In the seconds before he managed to disentangle himself and drop to the ground, he found himself marvelling at her mercurial skills, no matter how clumsy they were, because he knew she was better than she had been when he first encountered her and that she would no doubt continue to improve. He backed away from the gate as she shambled towards it, reassembling herself from whichever body patterns she had absorbed and made her feel comfortable. She hit the gate and wrapped herself around its bars, becoming interstitial, forcing the solids through her body with little grimaces of pain. He didn’t hear the sounds of tyres screeching on the road, or the blare of a horn. It was almost, in the moment that the car hit him, that Will had become like her, so that instead of being shunted onto the road the vehicle would simply travel through him, and he would filter the metal and plastic and leather and tissue through his body until it was on the other side of him, and the car could go on its way.

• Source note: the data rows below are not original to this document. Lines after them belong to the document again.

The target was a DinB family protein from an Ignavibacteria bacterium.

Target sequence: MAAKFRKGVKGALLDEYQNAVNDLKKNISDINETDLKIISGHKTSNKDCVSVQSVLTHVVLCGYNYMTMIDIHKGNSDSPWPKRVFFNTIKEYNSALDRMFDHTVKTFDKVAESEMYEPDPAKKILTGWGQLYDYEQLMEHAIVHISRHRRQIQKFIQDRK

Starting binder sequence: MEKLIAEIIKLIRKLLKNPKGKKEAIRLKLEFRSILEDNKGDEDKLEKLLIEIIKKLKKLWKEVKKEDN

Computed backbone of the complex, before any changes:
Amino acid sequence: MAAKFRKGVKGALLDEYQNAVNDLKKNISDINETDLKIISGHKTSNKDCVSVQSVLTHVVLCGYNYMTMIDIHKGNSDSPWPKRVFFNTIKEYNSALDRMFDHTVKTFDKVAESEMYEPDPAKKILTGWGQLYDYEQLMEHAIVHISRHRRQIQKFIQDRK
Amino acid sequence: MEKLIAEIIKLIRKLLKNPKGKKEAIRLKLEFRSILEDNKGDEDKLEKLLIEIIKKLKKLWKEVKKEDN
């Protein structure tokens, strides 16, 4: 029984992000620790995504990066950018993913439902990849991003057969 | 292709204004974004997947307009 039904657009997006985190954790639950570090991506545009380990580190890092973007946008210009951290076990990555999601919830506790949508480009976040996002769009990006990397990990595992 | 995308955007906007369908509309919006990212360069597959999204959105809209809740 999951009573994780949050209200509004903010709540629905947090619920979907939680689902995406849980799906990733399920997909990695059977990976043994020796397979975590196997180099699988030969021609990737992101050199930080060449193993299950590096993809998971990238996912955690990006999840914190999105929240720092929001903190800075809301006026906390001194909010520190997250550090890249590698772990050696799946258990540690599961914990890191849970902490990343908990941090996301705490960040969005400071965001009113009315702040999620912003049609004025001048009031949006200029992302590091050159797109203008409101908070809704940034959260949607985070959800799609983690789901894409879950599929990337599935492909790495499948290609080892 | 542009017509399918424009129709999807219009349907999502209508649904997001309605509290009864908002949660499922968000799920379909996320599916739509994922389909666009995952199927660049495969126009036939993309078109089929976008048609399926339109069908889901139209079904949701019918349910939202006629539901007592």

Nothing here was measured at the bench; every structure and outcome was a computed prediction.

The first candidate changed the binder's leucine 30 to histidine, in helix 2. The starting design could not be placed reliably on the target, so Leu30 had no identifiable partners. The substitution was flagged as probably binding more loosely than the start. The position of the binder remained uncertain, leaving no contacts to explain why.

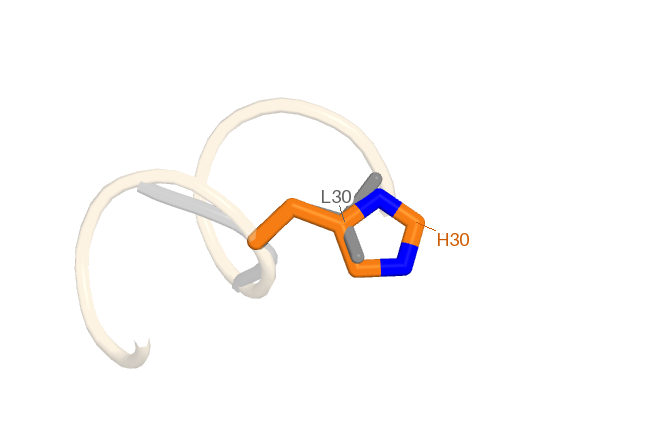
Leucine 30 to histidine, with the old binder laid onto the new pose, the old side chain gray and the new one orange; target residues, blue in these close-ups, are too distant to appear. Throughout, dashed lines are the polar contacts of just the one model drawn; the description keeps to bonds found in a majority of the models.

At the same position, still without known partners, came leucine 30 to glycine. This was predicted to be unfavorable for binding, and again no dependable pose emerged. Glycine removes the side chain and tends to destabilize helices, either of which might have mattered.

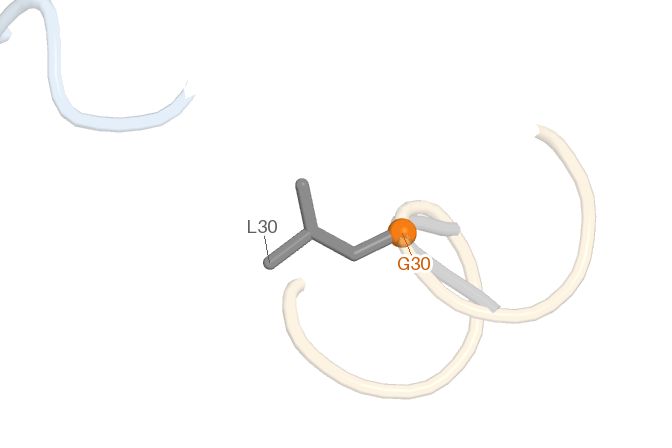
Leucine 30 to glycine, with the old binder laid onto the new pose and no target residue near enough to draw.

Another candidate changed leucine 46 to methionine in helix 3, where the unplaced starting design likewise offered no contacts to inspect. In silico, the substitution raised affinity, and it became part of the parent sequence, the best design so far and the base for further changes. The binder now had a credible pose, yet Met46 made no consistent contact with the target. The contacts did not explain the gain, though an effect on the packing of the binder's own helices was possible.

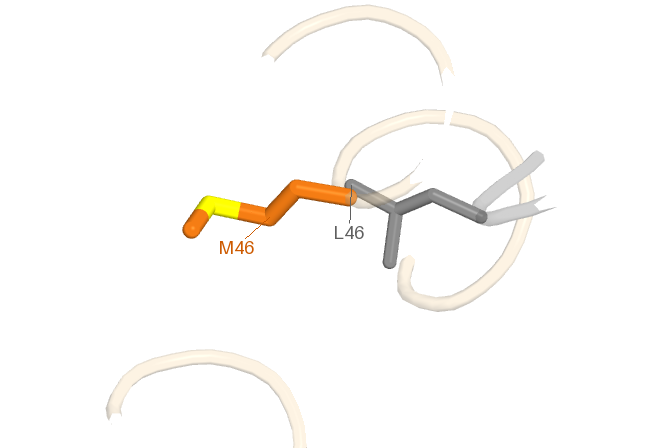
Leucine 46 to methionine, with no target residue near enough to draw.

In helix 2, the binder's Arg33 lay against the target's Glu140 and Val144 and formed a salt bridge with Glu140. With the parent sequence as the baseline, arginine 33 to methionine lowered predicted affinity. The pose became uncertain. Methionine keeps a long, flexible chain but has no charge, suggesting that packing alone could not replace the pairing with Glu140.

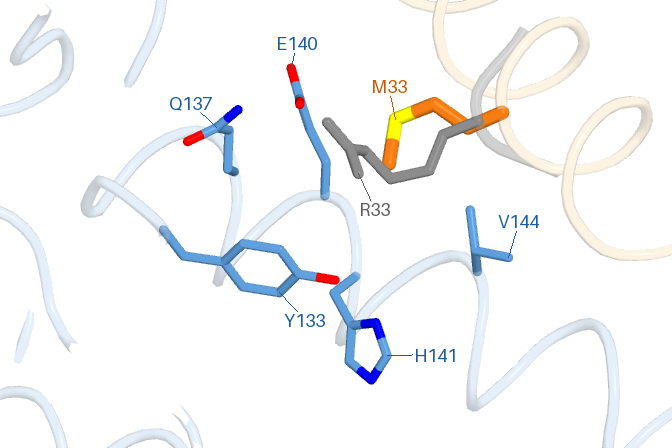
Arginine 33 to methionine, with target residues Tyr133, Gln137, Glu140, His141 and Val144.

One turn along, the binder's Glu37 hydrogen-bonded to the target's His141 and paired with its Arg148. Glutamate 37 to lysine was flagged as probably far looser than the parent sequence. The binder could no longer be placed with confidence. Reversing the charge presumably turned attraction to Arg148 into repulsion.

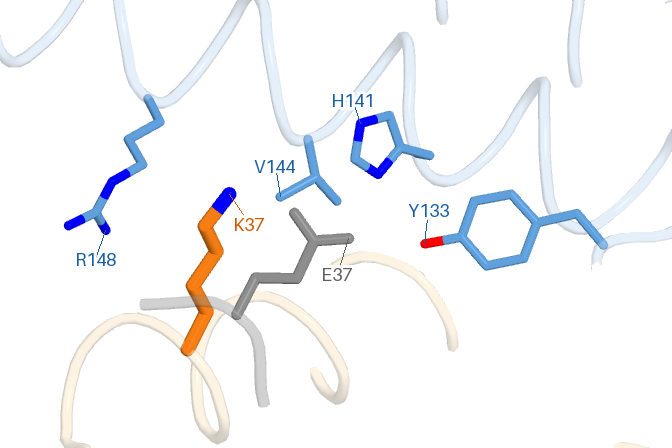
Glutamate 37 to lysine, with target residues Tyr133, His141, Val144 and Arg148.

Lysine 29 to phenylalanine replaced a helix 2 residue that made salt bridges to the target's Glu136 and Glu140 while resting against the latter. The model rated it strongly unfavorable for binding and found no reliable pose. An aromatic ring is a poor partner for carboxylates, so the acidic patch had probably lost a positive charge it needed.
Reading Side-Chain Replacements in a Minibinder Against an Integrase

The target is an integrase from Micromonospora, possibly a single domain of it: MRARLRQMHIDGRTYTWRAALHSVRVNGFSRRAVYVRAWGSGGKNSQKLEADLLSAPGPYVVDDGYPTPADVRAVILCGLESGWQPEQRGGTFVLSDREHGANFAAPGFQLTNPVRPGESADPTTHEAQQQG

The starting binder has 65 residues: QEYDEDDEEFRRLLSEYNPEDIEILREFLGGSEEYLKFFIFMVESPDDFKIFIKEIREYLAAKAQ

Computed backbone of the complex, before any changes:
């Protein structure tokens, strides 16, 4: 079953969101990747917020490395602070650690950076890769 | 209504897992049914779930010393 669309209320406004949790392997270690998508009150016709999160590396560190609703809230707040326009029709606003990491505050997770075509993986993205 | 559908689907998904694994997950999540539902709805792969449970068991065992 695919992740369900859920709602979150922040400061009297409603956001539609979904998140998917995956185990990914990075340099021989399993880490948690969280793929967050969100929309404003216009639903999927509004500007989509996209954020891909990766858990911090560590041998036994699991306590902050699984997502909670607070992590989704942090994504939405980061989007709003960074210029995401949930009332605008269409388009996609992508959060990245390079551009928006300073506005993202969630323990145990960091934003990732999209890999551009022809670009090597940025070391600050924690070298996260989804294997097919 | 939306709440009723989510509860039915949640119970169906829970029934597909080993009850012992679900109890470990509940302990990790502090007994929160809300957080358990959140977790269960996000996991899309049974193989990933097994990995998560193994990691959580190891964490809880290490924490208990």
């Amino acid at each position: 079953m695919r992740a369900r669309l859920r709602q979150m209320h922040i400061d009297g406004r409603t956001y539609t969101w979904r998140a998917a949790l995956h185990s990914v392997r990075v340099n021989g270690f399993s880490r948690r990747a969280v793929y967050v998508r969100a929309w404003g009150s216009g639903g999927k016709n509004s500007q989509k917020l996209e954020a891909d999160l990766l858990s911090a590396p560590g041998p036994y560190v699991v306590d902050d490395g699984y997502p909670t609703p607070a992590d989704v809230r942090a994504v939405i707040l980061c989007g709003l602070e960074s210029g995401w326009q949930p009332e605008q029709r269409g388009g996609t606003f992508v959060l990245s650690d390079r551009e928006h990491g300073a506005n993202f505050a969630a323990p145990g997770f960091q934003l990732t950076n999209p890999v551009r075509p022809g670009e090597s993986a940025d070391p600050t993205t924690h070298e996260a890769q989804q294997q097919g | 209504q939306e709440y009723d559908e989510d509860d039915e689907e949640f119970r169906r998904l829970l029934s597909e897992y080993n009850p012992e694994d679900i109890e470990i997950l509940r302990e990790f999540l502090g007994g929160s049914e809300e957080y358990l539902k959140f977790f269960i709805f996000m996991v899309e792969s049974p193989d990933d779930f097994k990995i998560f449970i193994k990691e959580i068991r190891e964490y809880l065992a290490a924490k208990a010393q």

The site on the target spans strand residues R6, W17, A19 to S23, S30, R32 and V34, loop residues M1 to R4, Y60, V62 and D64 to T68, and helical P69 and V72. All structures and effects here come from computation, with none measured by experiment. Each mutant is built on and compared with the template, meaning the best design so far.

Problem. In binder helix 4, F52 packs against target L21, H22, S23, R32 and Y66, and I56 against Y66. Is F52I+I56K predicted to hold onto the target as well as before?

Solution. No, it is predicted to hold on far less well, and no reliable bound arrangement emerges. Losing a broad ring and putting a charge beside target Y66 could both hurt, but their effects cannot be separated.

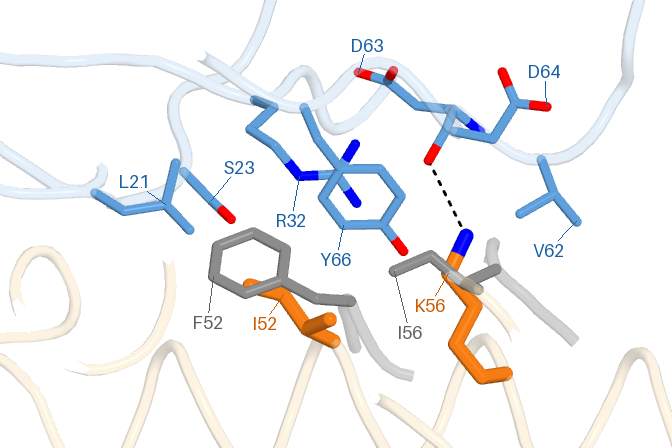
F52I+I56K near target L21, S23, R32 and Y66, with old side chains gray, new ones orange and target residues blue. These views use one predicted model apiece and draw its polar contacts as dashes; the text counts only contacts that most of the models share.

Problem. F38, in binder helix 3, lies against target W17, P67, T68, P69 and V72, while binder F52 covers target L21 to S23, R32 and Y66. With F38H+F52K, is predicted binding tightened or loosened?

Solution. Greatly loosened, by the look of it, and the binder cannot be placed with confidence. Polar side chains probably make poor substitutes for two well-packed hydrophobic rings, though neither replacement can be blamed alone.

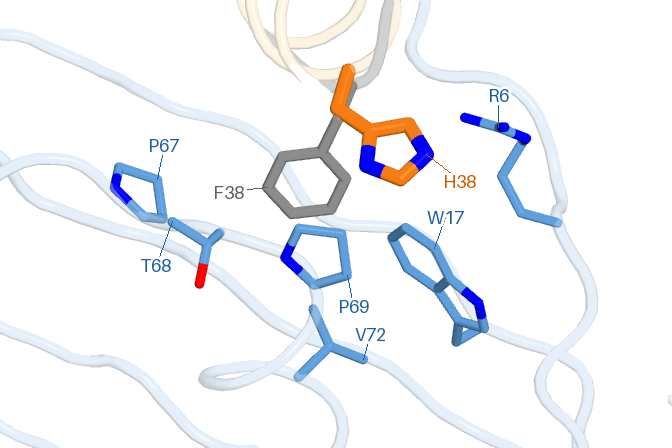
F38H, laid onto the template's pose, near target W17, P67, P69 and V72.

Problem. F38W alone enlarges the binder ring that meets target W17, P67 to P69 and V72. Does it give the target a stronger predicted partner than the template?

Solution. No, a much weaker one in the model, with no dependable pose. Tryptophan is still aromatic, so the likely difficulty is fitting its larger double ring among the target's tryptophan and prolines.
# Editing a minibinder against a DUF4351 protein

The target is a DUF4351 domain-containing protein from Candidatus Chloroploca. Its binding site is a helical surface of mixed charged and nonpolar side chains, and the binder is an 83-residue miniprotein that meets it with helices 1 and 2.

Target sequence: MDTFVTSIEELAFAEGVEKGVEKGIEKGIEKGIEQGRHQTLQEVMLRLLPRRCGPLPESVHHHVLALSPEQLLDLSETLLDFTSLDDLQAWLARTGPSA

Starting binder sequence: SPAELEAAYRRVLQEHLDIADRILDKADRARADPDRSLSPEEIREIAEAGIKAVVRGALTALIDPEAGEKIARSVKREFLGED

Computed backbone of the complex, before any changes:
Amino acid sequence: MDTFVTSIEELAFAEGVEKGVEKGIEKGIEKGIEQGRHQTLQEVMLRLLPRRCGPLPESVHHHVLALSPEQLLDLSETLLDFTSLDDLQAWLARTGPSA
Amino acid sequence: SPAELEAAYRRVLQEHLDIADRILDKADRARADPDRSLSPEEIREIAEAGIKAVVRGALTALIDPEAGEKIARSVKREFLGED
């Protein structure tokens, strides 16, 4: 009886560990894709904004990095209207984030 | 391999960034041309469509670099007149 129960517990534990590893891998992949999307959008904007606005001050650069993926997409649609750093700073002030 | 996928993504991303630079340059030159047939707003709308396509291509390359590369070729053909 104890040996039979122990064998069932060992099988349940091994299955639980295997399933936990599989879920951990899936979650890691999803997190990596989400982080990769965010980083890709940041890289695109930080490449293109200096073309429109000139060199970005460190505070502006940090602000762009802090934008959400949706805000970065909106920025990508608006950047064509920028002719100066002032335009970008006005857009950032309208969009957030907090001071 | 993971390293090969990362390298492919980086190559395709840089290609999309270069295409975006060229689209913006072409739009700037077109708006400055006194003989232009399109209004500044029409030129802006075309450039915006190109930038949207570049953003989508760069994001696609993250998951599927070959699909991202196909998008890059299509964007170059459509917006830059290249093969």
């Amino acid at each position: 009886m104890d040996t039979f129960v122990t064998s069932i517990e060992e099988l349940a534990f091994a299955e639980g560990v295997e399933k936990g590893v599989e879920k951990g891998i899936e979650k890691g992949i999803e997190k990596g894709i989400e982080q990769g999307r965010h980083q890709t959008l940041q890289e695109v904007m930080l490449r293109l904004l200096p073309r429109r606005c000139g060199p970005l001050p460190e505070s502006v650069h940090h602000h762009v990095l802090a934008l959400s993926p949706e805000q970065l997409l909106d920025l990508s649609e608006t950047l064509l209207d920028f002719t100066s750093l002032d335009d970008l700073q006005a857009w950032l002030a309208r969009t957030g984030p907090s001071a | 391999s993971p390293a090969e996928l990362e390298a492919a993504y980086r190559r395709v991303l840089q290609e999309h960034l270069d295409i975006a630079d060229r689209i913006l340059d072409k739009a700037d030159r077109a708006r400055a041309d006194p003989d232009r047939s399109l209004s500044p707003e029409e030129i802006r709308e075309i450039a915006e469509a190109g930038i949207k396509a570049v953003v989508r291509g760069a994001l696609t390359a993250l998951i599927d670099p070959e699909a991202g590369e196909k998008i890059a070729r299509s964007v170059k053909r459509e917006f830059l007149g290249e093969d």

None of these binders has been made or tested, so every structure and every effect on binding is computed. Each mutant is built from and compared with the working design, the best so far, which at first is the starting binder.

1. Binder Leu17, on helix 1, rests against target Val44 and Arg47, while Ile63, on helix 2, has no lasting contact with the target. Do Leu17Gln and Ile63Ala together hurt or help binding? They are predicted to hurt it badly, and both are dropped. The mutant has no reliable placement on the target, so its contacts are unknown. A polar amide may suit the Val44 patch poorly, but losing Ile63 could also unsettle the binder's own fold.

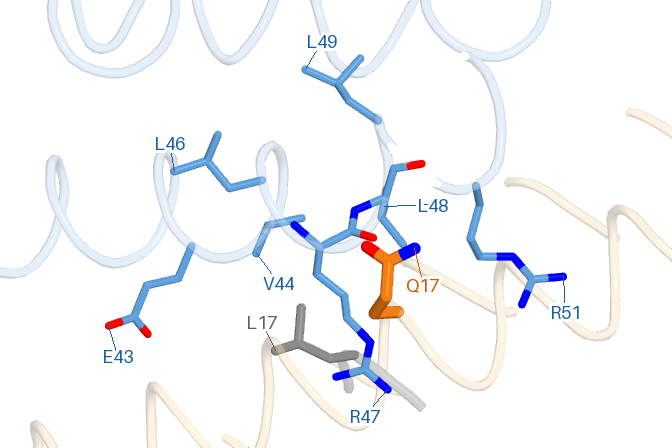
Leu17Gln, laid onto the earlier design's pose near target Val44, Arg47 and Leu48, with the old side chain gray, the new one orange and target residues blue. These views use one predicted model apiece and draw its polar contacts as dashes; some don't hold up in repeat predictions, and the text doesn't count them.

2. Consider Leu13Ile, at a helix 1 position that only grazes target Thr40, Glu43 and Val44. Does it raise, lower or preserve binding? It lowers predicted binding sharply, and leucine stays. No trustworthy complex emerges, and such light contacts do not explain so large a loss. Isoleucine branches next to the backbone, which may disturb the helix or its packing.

He didn’t see her finish her journey through the bars. He was too busy screaming at the pain that was ricocheting through his body. And dimly, he was aware that the scream was not just for his pain, but an accretion of agonies that had heaped upon him over the last week. Agonies and terrors in equal measure that his body, in extremis, was only now beginning to deal with.

PART THREE

ULTIMA THULE

Death is talking to us. Death wants to tell us a funny secret. We may not like death but death likes us.

– Gustav Hasford,

The Short Timers

CHAPTER TWENTY-EIGHT: THE GUARDIAN

SEAN’S HEAD RESTED against the lip of the bath. His arms were bared, as if readying themselves for a needle. Blood in the water webbed the flesh below his elbow where it had been flayed. Deep cuts to his thighs hung in feathered crimson gouts. In his despair, he’d done for his left eye: its gelid cargo formed a clear, stiffening thread of fluid over his cheek. The razor blade was a red tablet sticking up from Sean’s thumb.

Emma studied the scene as a way to concentrate on staying upright and calming her heart. She found herself snagging on minutiae previously overlooked: a spatter of bleach discolouring the shower curtain, a crack in one of the wall tiles.

She sat down on the toilet lid. Eventually, Sean opened his good eye.

“I waited for ages,” she said. “I thought it was happening.”

He wiped the mess from his cheek and fingered the sticky remains of his socket. He said, “This isn’t going to fucking work.”

THEY HAD BEEN staying in the safe house for the best part of four weeks. As she dressed Sean’s wounds while he sat on the edge of the bath trying to fasten the gashes in his thighs with safety pins, Emma thought back to the moment that Pardoe had caught up with them. In the intervening weeks, she had been able to think of little else. The little man in the round spectacles and the brown worsted suit had arrived on Sean’s doorstep a little after three in the morning, when she and Sean were trying to relax Will. It had been a bizarre evening up until that point. After almost running Will over on the dual carriageway back into Warrington, they had bundled him into the back of the car when they saw what was trying to follow him through the gates of the hospital. All Will had done, in his delirium, was mumble what sounded like “casually” over and over. In a way, Emma had been grateful for the incident. It prevented her from concentrating too much on what had happened at 26 Myddleton Lane. It prevented her from suspecting she had finally gone mad.